(Saved data entries)
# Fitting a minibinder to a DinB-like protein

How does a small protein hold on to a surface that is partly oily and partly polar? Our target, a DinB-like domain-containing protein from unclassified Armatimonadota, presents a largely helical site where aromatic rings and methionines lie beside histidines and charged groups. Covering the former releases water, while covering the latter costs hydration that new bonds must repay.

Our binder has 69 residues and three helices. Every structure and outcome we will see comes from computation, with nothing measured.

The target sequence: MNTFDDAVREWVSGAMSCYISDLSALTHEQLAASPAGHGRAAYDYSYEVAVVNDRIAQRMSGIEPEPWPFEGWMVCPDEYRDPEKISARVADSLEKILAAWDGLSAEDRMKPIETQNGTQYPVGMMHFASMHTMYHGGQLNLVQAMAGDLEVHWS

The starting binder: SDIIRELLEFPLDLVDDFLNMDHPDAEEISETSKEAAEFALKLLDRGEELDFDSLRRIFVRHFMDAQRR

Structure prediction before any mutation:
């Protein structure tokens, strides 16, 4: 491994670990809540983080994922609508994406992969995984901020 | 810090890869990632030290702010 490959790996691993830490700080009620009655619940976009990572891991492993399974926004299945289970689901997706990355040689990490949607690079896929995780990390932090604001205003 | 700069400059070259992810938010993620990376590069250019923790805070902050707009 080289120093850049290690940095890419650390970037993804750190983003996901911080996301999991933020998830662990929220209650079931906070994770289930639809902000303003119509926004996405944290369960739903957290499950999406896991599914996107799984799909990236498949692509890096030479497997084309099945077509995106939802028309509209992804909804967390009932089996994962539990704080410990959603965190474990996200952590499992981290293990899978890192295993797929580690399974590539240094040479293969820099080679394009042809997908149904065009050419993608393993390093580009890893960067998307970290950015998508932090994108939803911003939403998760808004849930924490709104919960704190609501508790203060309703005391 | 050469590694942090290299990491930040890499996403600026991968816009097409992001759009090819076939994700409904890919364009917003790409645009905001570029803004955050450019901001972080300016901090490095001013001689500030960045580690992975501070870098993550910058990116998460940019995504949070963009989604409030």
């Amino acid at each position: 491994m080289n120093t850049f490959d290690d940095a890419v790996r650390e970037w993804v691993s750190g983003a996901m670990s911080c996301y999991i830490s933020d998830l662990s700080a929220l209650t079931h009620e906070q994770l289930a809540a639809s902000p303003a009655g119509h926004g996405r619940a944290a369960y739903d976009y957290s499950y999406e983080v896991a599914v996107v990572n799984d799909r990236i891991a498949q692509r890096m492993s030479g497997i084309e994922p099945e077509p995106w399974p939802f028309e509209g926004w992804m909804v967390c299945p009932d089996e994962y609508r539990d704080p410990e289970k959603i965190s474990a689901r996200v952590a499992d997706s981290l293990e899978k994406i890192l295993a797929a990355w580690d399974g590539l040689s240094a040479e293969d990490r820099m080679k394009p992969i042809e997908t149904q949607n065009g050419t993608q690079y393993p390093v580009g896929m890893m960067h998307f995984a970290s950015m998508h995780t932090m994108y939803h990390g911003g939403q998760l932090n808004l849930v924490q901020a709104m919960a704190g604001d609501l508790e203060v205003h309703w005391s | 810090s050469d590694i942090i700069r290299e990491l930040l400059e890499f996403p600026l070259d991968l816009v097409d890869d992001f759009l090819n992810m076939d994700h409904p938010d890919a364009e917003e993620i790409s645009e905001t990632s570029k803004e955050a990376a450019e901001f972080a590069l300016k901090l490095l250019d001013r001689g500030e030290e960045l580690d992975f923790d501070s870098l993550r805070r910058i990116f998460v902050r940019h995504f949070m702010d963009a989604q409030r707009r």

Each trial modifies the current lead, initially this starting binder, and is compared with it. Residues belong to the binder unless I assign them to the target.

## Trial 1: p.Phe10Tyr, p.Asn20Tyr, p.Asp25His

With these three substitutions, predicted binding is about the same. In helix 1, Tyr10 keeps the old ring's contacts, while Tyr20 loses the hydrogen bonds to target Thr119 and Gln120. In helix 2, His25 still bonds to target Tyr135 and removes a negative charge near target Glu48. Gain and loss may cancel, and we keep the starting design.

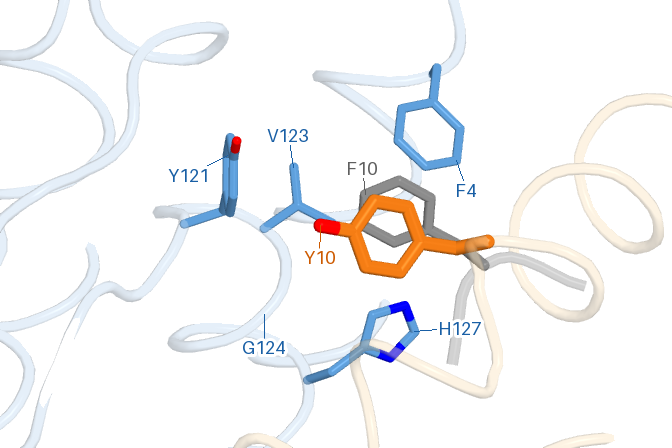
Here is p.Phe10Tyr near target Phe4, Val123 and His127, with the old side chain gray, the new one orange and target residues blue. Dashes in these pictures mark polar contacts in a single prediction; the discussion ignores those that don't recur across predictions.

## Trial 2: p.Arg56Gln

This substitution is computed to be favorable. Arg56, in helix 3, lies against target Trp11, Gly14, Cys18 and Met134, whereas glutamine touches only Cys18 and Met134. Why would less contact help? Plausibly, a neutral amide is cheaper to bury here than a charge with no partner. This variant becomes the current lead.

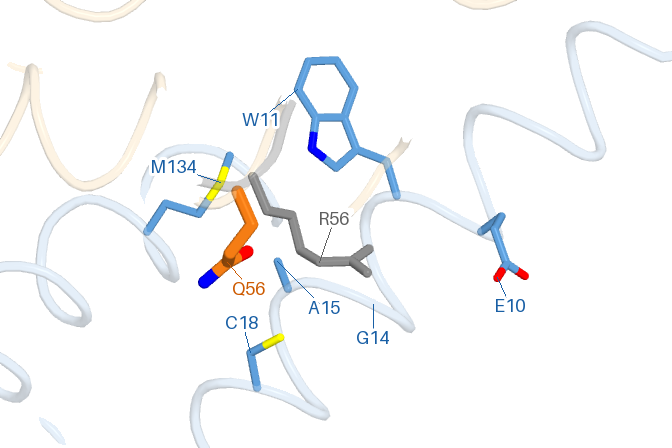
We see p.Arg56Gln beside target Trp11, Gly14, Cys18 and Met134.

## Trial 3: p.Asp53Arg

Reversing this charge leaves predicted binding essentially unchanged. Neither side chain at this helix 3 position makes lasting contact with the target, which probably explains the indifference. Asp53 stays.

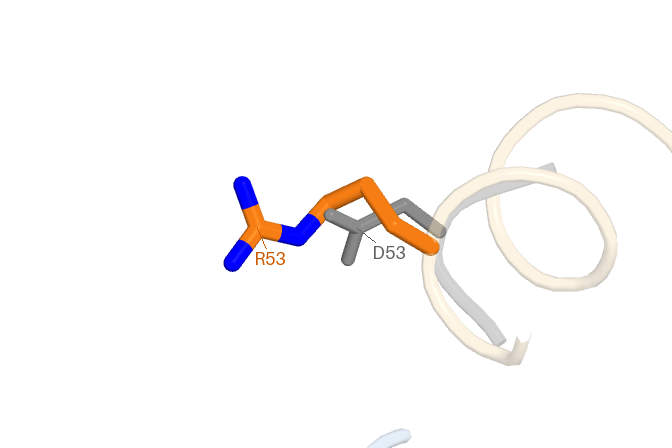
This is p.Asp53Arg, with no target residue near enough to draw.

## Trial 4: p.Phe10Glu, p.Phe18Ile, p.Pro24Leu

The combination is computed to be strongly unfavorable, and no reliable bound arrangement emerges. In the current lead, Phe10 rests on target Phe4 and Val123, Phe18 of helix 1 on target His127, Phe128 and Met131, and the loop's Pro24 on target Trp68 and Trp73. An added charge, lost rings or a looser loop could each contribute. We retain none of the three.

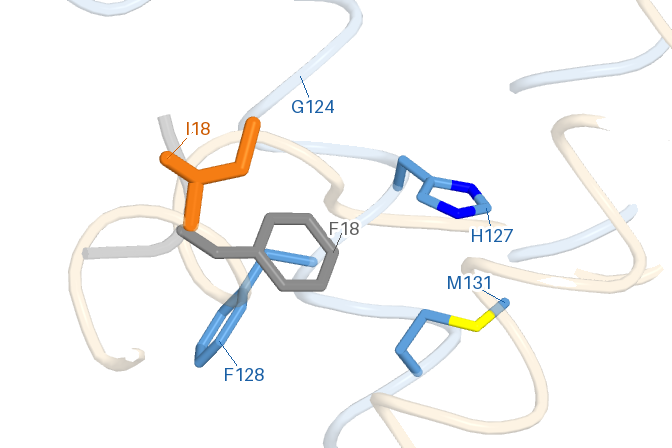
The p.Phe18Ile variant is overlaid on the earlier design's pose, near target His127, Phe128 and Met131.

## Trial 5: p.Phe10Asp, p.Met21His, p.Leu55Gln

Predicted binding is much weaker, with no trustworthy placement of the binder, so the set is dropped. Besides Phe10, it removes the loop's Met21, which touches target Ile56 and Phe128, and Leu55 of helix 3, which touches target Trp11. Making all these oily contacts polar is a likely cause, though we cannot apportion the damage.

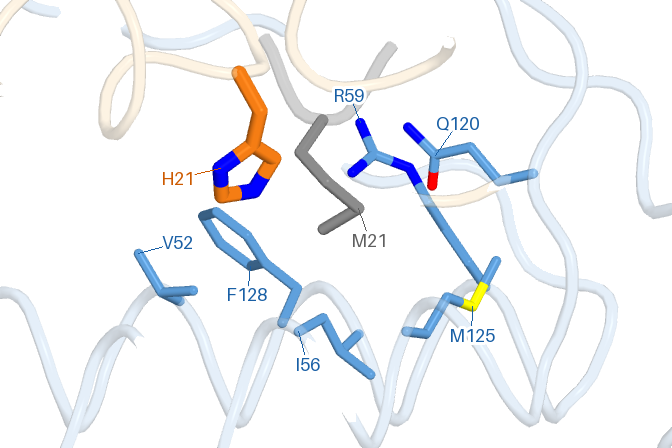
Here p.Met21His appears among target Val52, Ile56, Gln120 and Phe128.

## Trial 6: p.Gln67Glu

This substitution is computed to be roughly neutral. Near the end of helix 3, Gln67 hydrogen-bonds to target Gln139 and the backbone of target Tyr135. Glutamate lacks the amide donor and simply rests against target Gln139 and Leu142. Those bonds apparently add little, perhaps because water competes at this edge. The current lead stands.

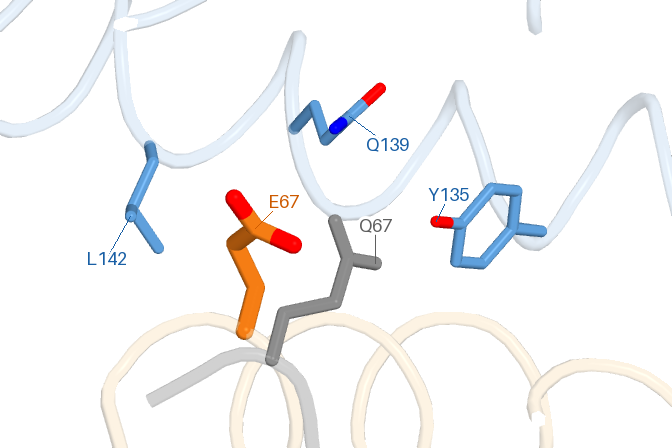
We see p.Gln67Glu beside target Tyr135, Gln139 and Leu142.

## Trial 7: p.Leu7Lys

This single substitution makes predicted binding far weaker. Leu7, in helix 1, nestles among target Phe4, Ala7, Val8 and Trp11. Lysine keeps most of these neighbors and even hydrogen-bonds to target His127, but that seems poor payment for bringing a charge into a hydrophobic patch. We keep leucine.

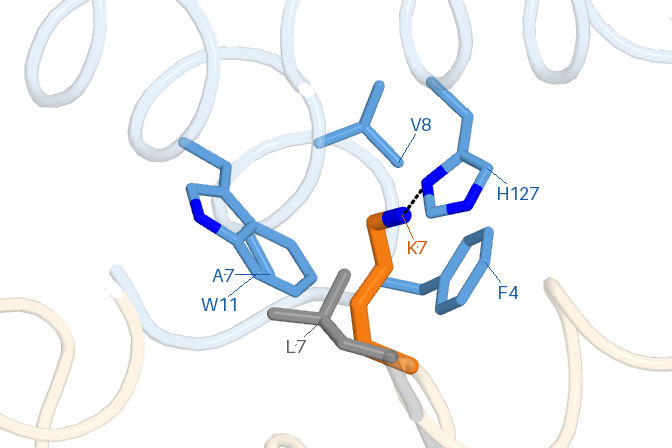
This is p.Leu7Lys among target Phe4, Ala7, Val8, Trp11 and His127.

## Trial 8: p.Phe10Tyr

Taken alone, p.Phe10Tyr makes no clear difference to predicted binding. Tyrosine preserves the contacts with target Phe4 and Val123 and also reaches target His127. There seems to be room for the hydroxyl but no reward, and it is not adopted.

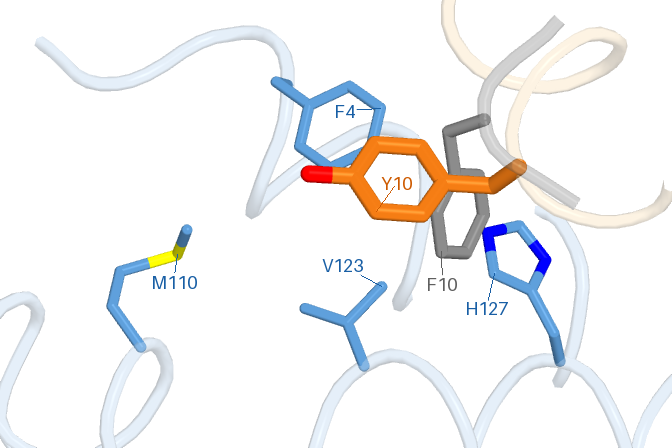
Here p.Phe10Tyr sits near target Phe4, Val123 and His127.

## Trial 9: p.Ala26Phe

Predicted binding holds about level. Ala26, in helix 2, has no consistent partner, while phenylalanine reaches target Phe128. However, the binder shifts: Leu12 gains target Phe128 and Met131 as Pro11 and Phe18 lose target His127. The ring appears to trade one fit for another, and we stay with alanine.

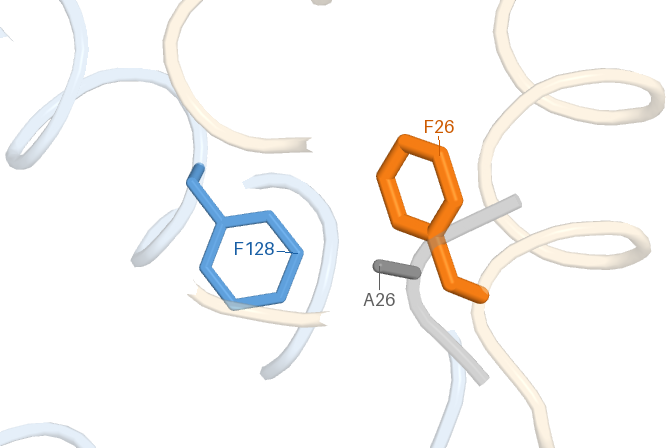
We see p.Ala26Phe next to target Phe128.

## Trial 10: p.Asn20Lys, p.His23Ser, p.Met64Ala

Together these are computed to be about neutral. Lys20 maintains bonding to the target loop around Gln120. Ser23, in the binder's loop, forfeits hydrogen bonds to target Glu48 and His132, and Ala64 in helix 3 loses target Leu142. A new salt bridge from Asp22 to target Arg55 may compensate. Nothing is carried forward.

> _DESCRIPTION OF THE TASK_
How many of the lines above include "hydrogen"? Only the number should be given.

> _SOLUTION FOR THIS EXERCISE_
4